Понятно, я тут же впадаю в панику: что отвечать? Плаваю? Или нет, не плаваю и никогда, отродясь, вот те крест, не умел? Ты бы хоть сказал, парень, что тут у вас нужно отвечать — откуда мне знать? Наконец, решаюсь все-таки сказать правду: да, плаваю и почти профессионально плаваю — когда-то, еще в университете, был очень даже неплохой пловец.
— У нас в понедельник соревнования с Совмином. Мы на вас рассчитываем, приходите… Да, вот еще что. Вот вам талон на судака…

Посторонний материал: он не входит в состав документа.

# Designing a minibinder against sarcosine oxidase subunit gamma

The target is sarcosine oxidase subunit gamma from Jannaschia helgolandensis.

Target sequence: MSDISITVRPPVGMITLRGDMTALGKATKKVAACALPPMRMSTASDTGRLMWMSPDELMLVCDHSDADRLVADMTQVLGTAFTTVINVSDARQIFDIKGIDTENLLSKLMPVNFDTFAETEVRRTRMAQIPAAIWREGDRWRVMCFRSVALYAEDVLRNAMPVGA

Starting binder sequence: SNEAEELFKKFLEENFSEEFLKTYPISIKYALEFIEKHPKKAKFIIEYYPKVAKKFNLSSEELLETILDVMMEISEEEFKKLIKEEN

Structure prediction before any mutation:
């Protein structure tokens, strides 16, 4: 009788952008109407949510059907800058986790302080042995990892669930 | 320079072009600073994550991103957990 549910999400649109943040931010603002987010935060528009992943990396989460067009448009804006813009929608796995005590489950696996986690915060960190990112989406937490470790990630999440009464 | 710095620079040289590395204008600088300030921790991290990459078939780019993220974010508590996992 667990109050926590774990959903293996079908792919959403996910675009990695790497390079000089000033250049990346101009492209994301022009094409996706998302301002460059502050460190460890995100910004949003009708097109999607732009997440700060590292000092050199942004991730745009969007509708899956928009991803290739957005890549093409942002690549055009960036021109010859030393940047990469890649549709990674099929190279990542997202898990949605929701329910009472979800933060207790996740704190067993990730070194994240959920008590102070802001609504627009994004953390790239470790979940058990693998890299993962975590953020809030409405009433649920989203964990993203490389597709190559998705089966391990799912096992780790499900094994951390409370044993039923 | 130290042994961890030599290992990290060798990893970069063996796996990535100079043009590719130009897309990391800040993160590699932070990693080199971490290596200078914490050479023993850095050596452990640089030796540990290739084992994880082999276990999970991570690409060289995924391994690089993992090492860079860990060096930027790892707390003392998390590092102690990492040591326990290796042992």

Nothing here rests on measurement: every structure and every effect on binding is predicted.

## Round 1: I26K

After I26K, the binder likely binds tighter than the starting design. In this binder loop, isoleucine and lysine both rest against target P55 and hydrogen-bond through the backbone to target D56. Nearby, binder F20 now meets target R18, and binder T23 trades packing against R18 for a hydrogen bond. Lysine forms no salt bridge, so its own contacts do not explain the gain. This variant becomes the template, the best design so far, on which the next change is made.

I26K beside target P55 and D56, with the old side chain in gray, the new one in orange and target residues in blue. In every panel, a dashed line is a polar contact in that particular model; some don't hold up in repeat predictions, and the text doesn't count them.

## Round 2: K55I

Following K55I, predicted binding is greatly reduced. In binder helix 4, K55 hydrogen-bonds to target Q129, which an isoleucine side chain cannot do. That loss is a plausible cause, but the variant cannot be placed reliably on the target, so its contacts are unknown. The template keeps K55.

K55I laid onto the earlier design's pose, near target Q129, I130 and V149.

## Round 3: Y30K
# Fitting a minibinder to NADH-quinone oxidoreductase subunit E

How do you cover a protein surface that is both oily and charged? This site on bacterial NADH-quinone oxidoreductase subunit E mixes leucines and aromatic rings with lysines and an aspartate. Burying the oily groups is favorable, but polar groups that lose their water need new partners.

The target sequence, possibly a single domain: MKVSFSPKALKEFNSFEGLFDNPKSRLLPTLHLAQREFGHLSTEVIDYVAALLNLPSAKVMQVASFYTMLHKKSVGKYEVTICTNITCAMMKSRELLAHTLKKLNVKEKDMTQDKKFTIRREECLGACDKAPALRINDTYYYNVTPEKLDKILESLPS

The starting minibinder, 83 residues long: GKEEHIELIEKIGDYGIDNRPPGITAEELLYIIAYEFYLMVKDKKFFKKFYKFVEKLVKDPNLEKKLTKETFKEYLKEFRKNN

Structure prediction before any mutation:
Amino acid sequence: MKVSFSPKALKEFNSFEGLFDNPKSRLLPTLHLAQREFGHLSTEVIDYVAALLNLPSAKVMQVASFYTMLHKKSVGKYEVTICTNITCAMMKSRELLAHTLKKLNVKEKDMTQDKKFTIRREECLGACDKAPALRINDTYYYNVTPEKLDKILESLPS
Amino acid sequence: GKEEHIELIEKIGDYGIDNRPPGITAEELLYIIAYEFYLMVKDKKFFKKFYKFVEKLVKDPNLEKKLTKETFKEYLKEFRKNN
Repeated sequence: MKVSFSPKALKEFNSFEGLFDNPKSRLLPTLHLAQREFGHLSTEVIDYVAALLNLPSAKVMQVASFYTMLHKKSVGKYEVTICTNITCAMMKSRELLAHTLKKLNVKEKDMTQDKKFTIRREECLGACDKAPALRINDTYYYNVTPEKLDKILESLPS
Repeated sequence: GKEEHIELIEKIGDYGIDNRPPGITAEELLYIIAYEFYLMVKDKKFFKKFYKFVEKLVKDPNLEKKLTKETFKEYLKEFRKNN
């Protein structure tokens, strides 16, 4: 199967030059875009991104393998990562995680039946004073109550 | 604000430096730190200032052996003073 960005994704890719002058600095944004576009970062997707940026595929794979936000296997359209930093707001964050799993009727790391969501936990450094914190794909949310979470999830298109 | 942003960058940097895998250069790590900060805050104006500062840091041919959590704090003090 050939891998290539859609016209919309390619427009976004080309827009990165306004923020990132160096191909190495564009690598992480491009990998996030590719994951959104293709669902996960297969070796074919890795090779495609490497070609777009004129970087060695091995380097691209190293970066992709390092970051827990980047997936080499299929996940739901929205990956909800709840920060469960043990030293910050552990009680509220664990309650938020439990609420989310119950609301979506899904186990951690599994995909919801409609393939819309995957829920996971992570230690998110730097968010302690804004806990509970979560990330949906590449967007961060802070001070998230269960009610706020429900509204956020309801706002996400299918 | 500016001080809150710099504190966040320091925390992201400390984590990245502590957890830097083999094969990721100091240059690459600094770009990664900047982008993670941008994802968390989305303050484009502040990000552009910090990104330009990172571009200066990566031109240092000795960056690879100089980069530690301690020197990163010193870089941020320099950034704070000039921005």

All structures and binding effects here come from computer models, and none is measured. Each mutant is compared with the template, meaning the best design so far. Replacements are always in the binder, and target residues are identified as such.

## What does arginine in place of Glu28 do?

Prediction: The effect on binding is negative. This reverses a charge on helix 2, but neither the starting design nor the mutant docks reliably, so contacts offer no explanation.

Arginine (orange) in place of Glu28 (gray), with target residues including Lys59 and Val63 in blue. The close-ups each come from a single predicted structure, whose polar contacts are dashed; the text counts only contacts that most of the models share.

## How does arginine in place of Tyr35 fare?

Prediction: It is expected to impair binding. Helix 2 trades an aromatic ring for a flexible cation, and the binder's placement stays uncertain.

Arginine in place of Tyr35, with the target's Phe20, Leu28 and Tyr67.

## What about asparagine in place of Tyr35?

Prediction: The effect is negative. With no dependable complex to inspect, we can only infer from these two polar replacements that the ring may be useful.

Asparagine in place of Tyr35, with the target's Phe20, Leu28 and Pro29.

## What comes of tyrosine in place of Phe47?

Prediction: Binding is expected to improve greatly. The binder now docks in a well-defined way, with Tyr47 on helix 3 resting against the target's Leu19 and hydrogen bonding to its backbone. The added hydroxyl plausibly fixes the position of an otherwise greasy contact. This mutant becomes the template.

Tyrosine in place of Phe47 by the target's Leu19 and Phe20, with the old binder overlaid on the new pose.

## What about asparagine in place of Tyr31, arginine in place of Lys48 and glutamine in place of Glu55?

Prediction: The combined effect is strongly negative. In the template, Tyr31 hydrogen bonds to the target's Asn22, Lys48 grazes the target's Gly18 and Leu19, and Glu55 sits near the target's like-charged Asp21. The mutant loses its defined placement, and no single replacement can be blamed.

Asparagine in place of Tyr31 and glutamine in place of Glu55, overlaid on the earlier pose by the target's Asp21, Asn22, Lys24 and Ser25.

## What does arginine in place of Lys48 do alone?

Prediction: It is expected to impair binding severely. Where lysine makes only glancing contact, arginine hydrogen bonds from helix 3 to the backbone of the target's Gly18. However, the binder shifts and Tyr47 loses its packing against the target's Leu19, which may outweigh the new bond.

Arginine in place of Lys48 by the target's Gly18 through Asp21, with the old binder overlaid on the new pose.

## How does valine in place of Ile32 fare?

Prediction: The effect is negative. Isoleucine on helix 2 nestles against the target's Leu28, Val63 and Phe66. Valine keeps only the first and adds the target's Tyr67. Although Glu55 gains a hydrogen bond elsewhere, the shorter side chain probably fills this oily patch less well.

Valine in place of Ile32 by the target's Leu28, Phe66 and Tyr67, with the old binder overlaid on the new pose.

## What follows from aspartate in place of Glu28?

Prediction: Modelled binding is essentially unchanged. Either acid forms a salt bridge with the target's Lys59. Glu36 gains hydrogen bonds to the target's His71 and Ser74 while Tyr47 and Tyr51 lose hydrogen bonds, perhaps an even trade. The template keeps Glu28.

Бог ты мой! Судак?! Какой такой судак? Люди добрые, судак-то тут причем? Здесь, на Старой площади, в ЦК? В недоумении я долго верчу в руках какой-то листочек с лиловой печатью: все правильно, от руки на нем написано — «судак». Потом, постепенно, до меня доходит: скоро же праздник! Это значит, что меня включили в список на судака к празднику. И это значит, что я теперь свой, что я в своем праве и могу требовать этого своего судака хоть у самого Господа Бога — попробуй теперь мне его не отдай.
Наконец, весело, с шумом, как к себе домой, в комнату вваливаются мои припозднившиеся где-то коллеги — Б.В. и Л.В. Обоих я довольно давно знаю — по университету и по тем же лекторским делам. А теперь вот, получается, свела жизнь с ними еще и под одной крышей.